Re-examining the Liberal Arts

Peggy Li, Opinion Editor

As I enter my fourth year of Whitman College, having traversed the hallowed halls of Olin, having traipsed across Ankeny in both snow boots and flip flops and having cried in a professor’s office, I implore the first-years to think about just one question. What do you want out of your education? Whitman markets itself as a ‘Liberal Arts College,’ where presumably, the use of liberal is directed towards the initiative to ‘free your mind.’ Why else would they require prospective biology majors to read the Symposium, or force a history major to take seven science credits including lab, if not to force us to gain even a sliver of perspective of what a different perspective might be like?

Yet every so often, I wonder why I didn’t just go to a school like ‘U Dub’ and experience the majesty of a 24-hour dining hall with 46,000 other students. That is, until I walk out of a seminar class with six other people after having discussed a long-dead philosopher. And it doesn’t have to be philosophy, either. Every time you have a meaningful and engaging discussion about something totally ‘useless’ in the real world, you are on some level getting your money’s worth. The experience you are implicitly choosing at a liberal arts college is precisely that of fulfilling your desire to learn for its own sake and to meaningfully engage with ideas, rather than learn skills for a job. That’s not to say that one couldn’t get that same feeling at a larger school, just that the smaller college size probably makes it a bit easier.

However, the quest to ultimately ‘free your mind’ is not something an institution can accomplish for every student. For every challenging, mind-expanding and thought-provoking class Whitman has to offer, there are just as many classes you feel comfortable with, that would just be business as usual. The college accomplishes its job by offering good courses. It seems to me that the task of the individual liberal arts student is to knowingly pursue a good education. Although it may be difficult, it probably involves taking some of the books we read seriously, and proactively deciding what’s important to you. Sure, not every assigned reading is going to have a life-changing effect, but there will be ideas you ‘encounter’ (haha) that do have the potential to shift your world-view.
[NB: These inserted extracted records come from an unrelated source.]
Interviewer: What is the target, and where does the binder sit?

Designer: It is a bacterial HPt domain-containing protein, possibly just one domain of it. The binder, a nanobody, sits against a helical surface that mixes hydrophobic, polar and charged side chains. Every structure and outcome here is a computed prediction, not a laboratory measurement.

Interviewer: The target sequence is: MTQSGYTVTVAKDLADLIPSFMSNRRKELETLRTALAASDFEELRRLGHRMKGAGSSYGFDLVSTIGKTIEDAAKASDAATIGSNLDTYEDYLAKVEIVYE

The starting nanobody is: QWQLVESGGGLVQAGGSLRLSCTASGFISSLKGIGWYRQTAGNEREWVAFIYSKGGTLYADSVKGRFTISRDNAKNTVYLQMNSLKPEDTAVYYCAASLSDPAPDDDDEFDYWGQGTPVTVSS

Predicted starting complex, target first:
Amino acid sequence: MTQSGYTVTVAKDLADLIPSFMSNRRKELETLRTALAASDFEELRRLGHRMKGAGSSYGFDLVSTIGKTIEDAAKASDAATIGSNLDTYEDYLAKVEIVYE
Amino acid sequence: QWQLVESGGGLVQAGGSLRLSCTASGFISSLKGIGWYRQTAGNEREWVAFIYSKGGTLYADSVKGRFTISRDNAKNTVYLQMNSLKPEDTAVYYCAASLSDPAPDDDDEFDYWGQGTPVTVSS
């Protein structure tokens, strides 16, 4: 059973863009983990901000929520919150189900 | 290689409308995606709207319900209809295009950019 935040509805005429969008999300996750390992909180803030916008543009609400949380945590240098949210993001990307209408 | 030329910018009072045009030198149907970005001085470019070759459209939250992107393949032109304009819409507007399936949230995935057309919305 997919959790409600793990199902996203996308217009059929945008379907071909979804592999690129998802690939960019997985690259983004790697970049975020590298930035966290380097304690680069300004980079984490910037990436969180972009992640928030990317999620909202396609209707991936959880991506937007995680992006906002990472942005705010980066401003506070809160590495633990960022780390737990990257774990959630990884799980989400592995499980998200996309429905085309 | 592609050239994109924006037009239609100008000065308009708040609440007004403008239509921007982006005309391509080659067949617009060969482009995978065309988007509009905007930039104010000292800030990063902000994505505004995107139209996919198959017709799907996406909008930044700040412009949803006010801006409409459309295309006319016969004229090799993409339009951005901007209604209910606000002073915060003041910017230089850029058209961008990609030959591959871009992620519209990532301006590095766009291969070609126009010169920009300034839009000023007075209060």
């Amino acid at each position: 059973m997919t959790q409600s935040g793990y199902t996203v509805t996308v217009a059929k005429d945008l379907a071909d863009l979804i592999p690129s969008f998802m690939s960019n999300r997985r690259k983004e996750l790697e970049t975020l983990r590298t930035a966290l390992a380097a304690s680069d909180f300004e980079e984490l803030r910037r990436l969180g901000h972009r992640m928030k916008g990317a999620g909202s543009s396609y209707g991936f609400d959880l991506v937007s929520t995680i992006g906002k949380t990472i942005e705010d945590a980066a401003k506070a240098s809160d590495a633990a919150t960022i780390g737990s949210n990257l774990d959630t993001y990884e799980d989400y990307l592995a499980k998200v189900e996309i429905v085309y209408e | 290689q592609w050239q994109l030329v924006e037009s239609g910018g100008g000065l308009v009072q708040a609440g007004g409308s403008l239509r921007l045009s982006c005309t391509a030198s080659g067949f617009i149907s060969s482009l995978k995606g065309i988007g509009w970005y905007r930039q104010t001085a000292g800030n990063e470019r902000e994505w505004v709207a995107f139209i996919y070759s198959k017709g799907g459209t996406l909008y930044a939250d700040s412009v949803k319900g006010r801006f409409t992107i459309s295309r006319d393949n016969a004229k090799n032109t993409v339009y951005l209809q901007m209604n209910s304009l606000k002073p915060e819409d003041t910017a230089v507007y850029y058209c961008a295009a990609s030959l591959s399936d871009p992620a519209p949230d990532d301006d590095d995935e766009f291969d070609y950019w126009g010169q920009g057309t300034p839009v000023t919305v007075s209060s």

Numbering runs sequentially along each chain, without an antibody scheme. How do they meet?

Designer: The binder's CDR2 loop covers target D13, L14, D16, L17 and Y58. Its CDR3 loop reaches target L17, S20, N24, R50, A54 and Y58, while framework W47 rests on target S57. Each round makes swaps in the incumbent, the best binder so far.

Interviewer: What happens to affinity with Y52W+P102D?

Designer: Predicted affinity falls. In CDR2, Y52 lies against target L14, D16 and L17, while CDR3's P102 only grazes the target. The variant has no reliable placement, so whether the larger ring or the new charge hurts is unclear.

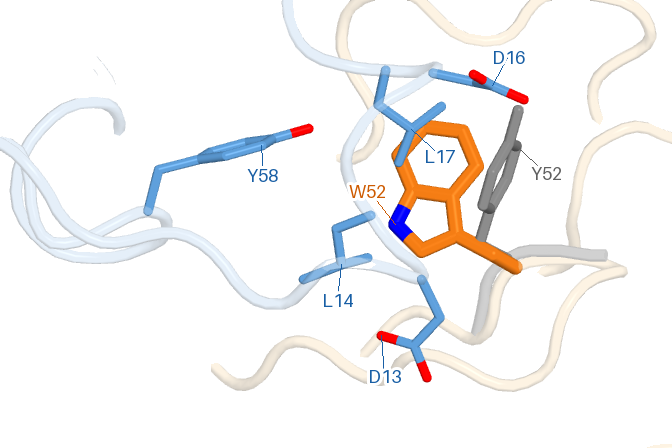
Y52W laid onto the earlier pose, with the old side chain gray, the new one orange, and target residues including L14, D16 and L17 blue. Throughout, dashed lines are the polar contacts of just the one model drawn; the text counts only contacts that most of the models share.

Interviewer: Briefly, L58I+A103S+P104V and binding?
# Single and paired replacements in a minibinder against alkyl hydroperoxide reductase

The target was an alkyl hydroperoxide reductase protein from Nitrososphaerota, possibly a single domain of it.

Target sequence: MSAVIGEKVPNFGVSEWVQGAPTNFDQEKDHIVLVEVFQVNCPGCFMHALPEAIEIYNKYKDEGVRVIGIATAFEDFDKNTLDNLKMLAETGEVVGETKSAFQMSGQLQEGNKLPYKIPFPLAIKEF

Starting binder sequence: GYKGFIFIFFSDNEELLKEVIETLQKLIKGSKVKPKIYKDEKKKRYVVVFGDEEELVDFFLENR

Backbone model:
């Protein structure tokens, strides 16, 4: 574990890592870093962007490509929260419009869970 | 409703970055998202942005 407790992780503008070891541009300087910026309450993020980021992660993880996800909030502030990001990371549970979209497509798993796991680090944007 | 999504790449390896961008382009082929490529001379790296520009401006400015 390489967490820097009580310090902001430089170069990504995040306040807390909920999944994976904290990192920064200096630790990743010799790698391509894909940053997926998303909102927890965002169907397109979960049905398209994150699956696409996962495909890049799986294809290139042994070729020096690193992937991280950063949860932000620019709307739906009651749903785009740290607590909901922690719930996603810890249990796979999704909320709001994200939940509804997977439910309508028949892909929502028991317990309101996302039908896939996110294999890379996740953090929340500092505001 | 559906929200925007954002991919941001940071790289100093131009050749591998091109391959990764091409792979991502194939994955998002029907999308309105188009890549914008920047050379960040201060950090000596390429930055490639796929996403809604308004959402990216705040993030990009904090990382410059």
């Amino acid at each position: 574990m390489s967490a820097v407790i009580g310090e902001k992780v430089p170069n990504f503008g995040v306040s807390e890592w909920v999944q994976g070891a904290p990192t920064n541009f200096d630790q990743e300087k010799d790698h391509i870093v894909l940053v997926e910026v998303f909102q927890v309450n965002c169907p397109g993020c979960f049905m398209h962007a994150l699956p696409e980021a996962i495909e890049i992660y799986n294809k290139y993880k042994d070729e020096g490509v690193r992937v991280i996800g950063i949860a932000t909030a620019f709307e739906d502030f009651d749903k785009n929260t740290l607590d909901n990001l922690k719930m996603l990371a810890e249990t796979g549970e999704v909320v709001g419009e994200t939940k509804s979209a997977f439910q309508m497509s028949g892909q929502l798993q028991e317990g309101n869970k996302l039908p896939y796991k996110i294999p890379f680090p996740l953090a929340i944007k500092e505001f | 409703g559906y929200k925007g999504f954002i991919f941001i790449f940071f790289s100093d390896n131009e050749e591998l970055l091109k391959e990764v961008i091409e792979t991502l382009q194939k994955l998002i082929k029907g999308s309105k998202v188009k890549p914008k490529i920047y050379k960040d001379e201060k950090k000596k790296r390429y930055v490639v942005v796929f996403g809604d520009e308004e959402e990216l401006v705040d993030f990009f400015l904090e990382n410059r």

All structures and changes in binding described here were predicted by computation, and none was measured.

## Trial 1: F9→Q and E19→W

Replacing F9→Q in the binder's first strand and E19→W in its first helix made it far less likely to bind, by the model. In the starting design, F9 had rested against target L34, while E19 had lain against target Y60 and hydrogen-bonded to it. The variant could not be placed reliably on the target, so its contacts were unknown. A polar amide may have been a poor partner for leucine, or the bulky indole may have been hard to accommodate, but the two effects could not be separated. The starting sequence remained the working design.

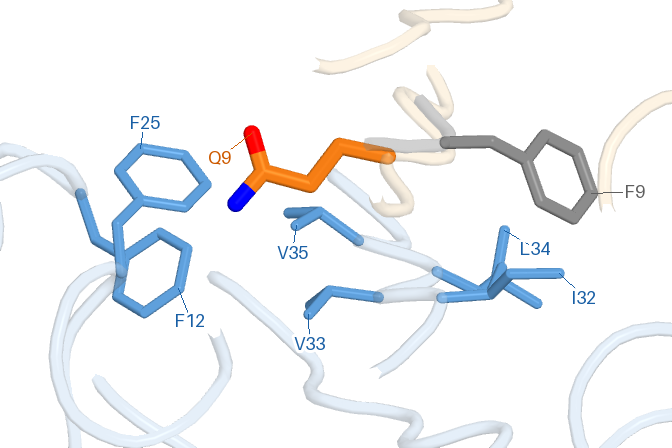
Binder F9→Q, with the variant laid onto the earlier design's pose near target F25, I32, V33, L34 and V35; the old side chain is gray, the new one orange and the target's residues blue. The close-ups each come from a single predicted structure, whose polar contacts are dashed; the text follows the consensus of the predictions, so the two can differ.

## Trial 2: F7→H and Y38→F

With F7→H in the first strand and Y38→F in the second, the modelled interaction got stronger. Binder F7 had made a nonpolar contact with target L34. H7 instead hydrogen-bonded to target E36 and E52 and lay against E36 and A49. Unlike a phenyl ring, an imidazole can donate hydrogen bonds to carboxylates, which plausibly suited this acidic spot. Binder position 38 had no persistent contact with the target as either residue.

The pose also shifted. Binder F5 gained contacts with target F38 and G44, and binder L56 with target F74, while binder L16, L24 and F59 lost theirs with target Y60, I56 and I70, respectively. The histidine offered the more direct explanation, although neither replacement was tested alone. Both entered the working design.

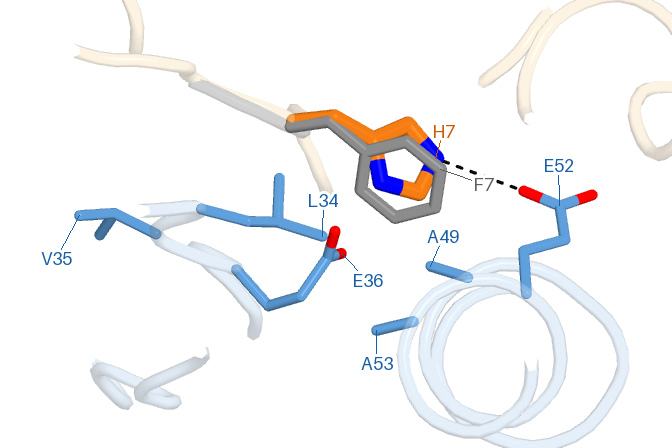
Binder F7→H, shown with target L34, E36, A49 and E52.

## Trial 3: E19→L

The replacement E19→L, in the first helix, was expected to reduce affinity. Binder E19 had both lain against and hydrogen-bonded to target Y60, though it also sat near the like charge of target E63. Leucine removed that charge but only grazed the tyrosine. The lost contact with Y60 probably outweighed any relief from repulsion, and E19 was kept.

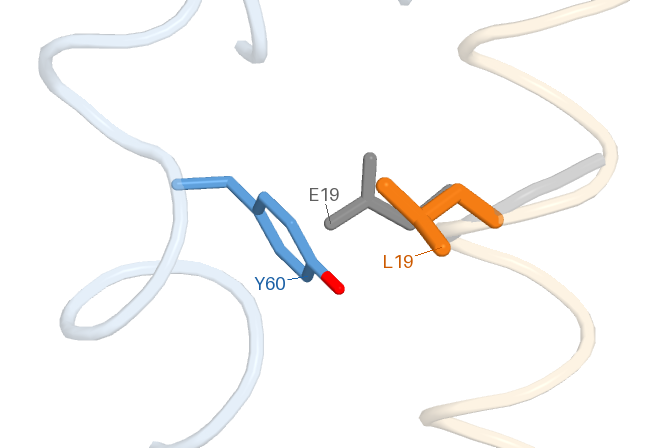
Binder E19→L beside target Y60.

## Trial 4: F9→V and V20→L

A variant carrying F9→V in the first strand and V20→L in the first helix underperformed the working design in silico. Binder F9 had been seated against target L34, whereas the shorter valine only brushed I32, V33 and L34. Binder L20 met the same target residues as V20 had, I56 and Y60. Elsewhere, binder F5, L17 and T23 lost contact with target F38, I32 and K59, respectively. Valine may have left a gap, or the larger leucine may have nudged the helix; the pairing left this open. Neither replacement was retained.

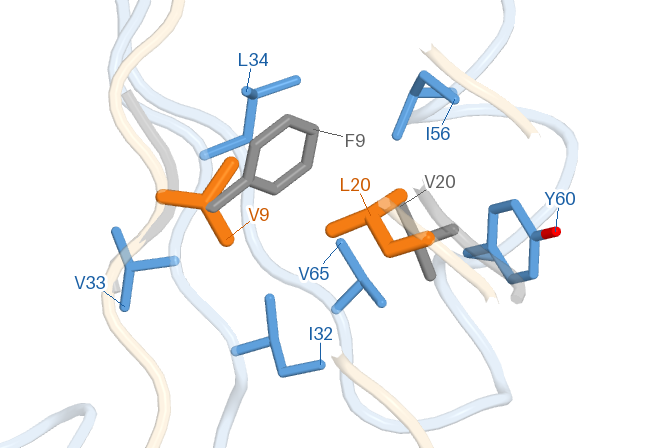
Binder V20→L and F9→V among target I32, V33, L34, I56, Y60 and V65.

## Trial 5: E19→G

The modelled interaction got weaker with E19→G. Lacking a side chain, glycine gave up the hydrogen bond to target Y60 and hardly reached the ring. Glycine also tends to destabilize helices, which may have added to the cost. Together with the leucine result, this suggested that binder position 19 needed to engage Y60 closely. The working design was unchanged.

We are still young; ages 18 to 22 allows us just some slight plasticity and moldability. We are not yet set in our ways.

And so, the clichéd phrase ‘learning how to think’ turns out to have some merit. Even after three years of Whitman college, what I’ve realized is that for all the wisdom our professors have, they cannot tell us what to believe. And for all the love and guidance our parents have given us, they cannot lead our lives for us. Learning how to think well becomes the task of every person, and the quality of our beliefs is the direct by-product of how seriously we take our education at this moment. While college is touted as a time of exploration and fun, my real advice to first-years is to genuinely reflect on what you want out of your time here, and who you want to be.